**Assignment:** Please state how many lines of the records hold the string "SALEELEEAHRDLIEALEAEPEDTTRIRRALREVMRDFAGGPGRVEIGRRFFHLRLEIMEEFDPDNERLNEAVYGVNTALVRAEQ", giving nothing but the number.
————
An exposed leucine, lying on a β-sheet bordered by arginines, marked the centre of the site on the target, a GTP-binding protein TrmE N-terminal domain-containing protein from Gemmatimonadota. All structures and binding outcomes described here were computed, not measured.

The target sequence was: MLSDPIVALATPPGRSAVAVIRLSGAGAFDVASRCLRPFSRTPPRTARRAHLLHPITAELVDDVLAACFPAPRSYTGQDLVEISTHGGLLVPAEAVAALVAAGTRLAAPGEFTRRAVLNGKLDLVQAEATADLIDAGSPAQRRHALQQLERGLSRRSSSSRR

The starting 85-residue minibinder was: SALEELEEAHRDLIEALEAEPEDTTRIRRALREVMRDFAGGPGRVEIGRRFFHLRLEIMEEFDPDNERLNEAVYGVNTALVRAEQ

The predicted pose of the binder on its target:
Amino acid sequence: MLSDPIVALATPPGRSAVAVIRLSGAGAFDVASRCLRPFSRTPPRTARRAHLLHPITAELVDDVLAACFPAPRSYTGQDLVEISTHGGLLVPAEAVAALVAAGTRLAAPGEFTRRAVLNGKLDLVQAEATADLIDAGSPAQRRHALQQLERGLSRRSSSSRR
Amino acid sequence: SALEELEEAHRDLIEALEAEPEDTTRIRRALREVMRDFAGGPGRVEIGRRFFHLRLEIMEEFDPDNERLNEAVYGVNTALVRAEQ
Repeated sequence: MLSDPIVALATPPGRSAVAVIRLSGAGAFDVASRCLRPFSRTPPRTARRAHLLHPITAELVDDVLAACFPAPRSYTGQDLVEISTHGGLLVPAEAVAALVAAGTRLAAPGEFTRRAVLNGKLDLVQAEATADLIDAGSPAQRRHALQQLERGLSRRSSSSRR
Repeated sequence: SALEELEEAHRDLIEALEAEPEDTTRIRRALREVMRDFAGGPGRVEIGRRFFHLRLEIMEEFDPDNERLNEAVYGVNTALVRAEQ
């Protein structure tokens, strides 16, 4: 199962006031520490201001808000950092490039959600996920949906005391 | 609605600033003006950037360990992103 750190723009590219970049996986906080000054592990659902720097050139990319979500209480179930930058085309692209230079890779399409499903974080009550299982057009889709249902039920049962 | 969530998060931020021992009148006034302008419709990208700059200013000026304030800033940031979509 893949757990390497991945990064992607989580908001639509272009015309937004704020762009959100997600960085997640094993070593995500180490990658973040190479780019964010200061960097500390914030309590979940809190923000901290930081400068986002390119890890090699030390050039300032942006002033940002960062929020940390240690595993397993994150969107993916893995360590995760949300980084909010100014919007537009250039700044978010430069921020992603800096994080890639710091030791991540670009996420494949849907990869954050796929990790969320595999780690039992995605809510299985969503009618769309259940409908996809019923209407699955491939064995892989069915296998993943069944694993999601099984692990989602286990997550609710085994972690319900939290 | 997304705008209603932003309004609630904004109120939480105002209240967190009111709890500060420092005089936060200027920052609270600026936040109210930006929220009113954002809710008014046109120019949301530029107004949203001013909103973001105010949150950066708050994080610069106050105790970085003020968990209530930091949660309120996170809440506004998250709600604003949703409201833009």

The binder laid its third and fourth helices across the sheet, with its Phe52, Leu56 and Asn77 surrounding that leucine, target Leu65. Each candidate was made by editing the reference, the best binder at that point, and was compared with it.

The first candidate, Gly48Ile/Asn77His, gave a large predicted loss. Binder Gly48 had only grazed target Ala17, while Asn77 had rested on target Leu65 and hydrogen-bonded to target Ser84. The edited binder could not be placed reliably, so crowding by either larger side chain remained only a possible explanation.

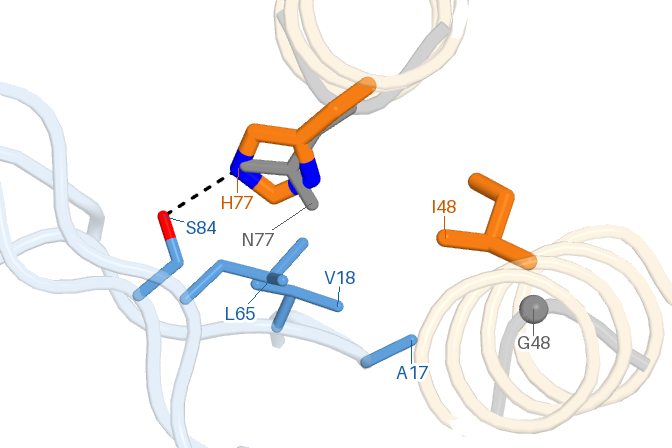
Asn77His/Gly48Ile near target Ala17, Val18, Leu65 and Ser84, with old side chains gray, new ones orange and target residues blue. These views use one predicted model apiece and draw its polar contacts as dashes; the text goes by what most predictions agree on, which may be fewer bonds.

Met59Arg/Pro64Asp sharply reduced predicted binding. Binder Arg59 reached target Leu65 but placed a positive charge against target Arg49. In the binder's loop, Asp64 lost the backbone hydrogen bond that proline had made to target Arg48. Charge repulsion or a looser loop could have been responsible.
————
**Answer to this task:** 3